◆ THE TASK
The exercise asks you to copy every line below in which "first" appears.

(Excerpts from a dataset)
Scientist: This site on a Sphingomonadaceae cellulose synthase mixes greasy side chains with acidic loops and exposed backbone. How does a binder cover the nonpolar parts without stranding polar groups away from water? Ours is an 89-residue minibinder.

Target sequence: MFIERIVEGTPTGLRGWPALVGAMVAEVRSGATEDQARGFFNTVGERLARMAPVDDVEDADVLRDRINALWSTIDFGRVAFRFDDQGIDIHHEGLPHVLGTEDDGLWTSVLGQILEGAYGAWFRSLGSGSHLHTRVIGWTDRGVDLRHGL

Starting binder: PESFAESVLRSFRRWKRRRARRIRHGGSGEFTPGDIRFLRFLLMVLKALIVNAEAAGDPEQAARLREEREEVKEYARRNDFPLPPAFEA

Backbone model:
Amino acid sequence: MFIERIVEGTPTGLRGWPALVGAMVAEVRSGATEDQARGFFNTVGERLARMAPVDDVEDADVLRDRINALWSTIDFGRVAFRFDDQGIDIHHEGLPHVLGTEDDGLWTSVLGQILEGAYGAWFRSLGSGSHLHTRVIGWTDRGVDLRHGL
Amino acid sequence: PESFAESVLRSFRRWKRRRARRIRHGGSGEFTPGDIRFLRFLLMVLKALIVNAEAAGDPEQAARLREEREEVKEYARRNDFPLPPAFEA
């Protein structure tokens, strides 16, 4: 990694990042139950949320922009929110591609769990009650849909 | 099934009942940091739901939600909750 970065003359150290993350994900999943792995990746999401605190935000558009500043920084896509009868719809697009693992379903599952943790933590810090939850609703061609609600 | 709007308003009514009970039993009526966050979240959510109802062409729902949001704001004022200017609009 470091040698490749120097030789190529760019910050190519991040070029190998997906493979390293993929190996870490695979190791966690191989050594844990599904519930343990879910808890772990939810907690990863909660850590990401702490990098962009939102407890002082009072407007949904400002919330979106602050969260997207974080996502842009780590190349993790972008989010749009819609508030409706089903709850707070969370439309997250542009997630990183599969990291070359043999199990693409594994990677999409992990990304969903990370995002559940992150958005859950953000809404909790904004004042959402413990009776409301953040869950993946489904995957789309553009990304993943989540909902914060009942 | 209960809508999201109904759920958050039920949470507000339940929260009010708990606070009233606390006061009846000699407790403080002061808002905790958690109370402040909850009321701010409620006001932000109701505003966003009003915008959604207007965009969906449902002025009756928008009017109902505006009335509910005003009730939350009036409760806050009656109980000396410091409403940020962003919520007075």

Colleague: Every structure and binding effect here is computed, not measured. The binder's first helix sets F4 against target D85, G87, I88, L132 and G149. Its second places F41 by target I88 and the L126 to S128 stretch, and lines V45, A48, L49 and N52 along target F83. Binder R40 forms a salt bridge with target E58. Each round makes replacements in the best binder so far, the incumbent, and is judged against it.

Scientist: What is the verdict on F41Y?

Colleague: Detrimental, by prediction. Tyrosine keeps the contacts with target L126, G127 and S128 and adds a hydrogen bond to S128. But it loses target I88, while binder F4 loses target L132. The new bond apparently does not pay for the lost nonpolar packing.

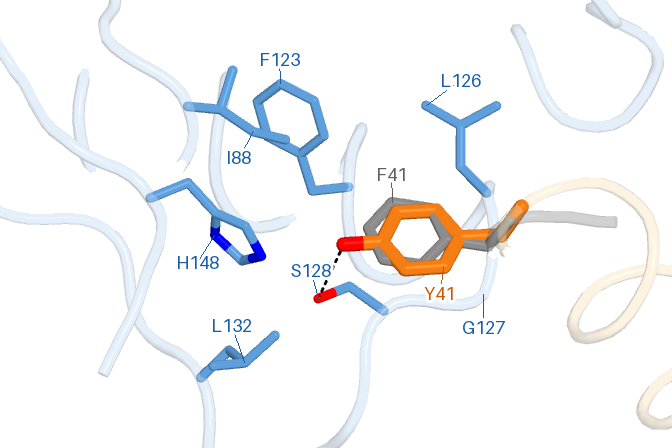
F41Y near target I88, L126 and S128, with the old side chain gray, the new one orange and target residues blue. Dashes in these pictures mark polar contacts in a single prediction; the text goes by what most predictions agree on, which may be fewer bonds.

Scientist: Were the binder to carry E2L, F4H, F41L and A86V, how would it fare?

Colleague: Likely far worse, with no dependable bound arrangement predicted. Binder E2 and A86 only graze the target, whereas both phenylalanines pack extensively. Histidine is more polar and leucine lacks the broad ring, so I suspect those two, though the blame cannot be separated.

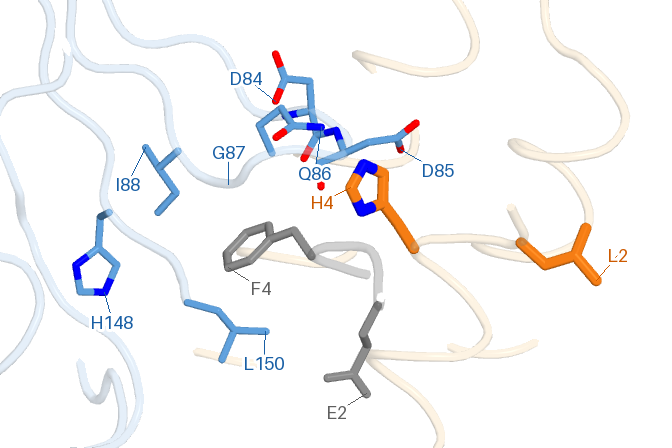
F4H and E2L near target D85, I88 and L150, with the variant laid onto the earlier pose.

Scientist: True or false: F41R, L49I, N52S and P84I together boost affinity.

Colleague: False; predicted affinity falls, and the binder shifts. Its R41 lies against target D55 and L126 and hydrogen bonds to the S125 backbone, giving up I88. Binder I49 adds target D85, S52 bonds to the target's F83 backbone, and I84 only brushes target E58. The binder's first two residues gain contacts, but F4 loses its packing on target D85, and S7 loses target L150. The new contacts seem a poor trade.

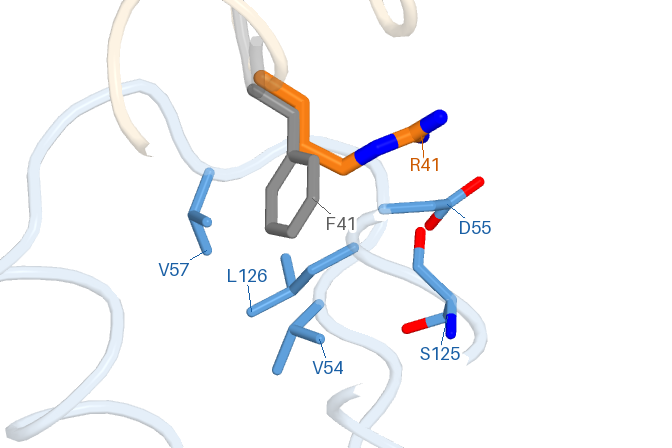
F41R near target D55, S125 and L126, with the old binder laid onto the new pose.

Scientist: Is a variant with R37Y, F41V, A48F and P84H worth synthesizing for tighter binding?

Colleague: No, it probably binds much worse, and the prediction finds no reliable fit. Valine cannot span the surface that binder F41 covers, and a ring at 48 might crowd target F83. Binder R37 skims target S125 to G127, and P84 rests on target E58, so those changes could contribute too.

◆ TASK SOLUTION
Colleague: Every structure and binding effect here is computed, not measured. The binder's first helix sets F4 against target D85, G87, I88, L132 and G149. Its second places F41 by target I88 and the L126 to S128 stretch, and lines V45, A48, L49 and N52 along target F83. Binder R40 forms a salt bridge with target E58. Each round makes replacements in the best binder so far, the incumbent, and is judged against it.
Colleague: False; predicted affinity falls, and the binder shifts. Its R41 lies against target D55 and L126 and hydrogen bonds to the S125 backbone, giving up I88. Binder I49 adds target D85, S52 bonds to the target's F83 backbone, and I84 only brushes target E58. The binder's first two residues gain contacts, but F4 loses its packing on target D85, and S7 loses target L150. The new contacts seem a poor trade.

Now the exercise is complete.